In fact, the latest navigation update from pictures of Ultima Thule captured by the LORRI camera on-board the spacecraft indicate New Horizons is around 18 miles (30 kilometers) off its aim point 2,200 miles (3,500 kilometers) away from the object.

Not bad for a mission that’s nearly 13 years off the launch pad.

No further commands are expected to be sent to the spacecraft before the flyby.

Purely as a consequence of astrodynamics, New Horizons will reach its closest point to Ultima Thule at 12:33 a.m. EST (0533 GMT) on Tuesday, New Year’s Day. Around four hours later, the spacecraft will pause its observations to turn its 6.9-foot (2.1-meter) antenna toward Earth to phone home.

A giant 230-foot (70-meter) dish antenna part of NASA’s Deep Space Network near Madrid will receive the signals more than six hours later at 10:29 a.m. EST (1529 GMT). But the best images — with Ultima Thule spanning hundreds of pixels across — won’t arrive on Earth until late Tuesday, and are expected to be released to the public Wednesday afternoon.

The black-and-white LORRI camera is programmed to take around 1,500 pictures during the flyby. The other instruments aboard New Horizons will take color images, measure Ultima Thule’s composition, and take infrared data.

The flyby command sequence is already being executed by the spacecraft. Because of the vast distance between Earth and Ultima Thule, scientists and engineers are hands-off for the encounter.

New Horizons has instructions already loaded into its computer to handle any last-minute glitches and continue the data-gathering sequence.

“At this point, the navigation effort is effectively finished,” said Marc Buie, a member of the New Horizons team from Southwest Research Institute. “From here on out, it’s party time.”

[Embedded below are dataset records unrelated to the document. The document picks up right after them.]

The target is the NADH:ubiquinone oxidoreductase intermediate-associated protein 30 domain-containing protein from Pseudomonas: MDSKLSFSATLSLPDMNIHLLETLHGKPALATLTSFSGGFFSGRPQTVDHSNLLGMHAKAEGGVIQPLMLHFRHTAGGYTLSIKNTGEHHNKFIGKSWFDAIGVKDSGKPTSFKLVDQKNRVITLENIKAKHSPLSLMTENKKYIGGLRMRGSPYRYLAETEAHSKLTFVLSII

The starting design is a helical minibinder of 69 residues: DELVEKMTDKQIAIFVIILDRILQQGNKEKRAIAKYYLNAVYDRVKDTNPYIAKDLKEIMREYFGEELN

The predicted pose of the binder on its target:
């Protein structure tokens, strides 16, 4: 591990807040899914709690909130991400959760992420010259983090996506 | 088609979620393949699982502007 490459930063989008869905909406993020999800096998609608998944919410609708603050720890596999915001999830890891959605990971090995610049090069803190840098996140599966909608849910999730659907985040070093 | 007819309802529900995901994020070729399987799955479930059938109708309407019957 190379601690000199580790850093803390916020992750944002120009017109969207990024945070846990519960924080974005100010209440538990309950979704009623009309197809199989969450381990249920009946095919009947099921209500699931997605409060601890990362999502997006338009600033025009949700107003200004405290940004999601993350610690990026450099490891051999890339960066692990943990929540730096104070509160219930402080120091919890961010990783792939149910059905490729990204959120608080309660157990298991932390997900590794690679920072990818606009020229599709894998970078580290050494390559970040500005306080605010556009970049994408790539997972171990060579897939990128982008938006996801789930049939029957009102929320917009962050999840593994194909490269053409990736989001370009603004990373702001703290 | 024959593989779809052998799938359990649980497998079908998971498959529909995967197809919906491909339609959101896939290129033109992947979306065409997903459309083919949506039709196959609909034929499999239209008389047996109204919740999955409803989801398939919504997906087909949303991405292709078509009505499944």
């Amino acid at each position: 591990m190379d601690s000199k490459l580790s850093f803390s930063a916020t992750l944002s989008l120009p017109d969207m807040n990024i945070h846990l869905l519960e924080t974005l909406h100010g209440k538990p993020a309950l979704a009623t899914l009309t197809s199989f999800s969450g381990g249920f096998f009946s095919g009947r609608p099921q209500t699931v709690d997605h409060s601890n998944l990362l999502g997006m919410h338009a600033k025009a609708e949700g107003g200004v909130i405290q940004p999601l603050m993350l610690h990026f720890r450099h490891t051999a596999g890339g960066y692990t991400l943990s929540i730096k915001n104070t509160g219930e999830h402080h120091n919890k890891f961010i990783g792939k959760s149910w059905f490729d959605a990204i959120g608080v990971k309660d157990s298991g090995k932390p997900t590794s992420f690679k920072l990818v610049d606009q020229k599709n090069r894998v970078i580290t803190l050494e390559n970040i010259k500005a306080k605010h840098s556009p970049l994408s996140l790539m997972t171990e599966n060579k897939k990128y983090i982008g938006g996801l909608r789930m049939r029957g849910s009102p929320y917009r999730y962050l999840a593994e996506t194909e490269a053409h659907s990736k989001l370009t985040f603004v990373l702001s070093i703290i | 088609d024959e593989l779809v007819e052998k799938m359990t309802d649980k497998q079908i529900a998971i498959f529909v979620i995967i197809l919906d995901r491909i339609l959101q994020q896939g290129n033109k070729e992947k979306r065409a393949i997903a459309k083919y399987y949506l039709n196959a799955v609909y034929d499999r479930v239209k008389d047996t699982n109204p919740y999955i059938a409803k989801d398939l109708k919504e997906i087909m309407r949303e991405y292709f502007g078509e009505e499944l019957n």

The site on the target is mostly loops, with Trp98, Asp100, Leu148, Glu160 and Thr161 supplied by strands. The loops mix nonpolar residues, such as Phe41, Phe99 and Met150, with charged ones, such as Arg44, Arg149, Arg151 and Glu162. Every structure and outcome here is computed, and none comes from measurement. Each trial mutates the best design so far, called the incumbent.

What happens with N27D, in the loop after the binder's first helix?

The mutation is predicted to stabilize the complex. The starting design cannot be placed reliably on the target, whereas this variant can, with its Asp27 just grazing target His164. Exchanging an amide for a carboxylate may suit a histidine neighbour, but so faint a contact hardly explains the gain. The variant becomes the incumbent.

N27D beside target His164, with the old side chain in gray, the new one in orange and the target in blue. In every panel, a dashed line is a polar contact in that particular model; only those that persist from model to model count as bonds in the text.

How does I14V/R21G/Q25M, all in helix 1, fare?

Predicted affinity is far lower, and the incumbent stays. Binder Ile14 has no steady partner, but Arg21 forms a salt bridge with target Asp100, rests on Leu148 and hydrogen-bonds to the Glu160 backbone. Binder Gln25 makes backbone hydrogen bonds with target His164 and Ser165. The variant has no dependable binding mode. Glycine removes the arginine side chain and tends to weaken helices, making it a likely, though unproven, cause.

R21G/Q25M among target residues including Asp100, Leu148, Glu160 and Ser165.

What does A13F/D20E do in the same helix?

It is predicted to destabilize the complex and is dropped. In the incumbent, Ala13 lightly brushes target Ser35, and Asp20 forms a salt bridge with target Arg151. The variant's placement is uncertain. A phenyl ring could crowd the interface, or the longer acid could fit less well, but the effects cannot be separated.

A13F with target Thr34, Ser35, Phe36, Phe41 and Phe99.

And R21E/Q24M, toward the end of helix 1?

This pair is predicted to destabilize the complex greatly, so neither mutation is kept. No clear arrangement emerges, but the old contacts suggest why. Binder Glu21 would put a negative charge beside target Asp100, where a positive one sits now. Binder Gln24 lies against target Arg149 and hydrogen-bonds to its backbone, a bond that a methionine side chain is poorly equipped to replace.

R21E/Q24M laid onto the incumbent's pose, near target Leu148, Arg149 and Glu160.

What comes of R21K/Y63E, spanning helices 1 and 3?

The last thruster firing to actually tweak the trajectory of New Horizons was completed Dec. 18, and there are no more opportunities to do a course correction as the flyby fast approaches.

Buie led the team that observed Ultima Thule during a pair of stellar occultations when the object passed between two stars and Earth in July 2017 and August 2018.

Those observations gave scientists an idea of the shape of Ultima Thule, which Buie suggested was possibly the shape of a peanut, at least according to the occultation data. Some scientists believe Ultima Thule could be a binary pair of objects, but Buie says he has ruled out that possibility, based on the most recent occultation measurements in August.

“We just have to be patient and wait for the images to come in, and we’re going see more and more pixels,” Buie said.